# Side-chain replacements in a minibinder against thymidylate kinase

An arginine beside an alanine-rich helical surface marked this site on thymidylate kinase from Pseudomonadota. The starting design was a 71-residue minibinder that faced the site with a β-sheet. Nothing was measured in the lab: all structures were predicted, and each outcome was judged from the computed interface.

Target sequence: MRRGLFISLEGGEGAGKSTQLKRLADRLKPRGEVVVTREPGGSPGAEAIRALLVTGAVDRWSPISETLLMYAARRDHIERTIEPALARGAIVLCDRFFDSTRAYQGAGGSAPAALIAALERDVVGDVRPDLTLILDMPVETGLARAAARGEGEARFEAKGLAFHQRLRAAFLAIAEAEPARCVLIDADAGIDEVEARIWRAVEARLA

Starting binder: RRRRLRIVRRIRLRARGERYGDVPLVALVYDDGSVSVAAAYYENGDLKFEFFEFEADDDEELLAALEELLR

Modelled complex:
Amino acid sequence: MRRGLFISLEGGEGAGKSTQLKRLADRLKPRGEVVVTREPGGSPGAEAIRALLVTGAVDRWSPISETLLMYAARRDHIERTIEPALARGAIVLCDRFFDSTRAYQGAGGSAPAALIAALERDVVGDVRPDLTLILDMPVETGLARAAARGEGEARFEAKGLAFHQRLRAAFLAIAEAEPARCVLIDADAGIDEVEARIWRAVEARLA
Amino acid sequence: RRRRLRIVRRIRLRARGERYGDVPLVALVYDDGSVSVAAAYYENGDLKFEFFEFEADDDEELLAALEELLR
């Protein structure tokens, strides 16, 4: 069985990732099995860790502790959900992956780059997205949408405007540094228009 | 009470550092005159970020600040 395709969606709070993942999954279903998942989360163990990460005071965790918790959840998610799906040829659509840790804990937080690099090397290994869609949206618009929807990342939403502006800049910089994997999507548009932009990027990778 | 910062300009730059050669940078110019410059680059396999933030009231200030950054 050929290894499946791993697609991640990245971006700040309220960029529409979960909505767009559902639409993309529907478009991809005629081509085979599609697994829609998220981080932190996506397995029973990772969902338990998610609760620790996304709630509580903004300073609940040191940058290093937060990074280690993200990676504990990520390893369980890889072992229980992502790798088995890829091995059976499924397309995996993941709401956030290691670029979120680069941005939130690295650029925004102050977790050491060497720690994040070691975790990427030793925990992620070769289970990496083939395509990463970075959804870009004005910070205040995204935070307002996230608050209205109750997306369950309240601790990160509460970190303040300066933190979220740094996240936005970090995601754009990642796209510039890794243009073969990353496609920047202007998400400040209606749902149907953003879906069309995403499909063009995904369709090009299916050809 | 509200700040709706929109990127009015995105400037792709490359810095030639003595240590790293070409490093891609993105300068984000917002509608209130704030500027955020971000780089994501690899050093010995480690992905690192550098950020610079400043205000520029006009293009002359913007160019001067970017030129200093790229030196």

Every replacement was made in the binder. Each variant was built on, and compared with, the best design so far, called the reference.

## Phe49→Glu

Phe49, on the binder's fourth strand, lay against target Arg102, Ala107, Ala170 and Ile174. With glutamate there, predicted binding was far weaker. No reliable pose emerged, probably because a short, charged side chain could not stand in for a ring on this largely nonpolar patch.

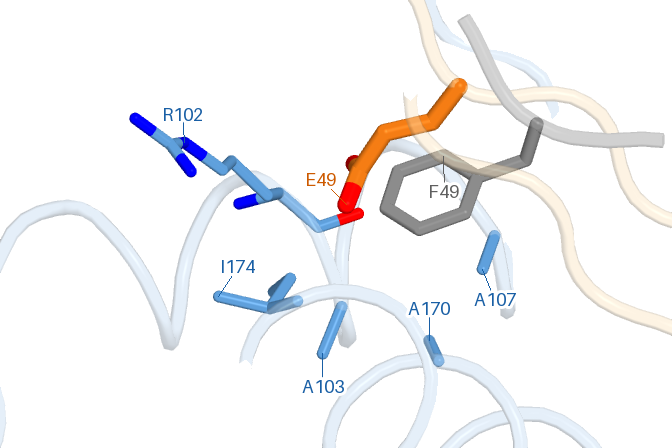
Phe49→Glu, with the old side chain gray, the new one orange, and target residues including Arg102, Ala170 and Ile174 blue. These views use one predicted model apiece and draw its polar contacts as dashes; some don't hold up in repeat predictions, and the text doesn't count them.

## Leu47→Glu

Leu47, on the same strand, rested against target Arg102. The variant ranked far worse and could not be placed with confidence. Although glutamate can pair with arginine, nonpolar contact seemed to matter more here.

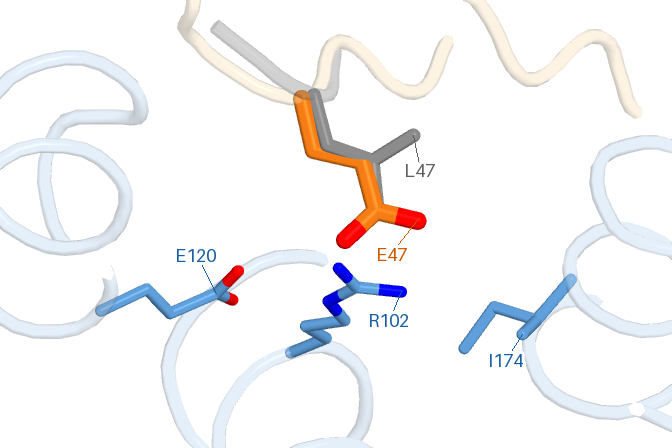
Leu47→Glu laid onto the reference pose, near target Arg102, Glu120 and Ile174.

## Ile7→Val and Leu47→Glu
________
■ **Problem statement**
Start with the line holding "Leu47, on the" and repeat exactly every line through the final line of the records above, but no pictures and nothing more.

■ **Task response**
Leu47, on the same strand, rested against target Arg102. The variant ranked far worse and could not be placed with confidence. Although glutamate can pair with arginine, nonpolar contact seemed to matter more here.

Leu47→Glu laid onto the reference pose, near target Arg102, Glu120 and Ile174.

## Ile7→Val and Leu47→Glu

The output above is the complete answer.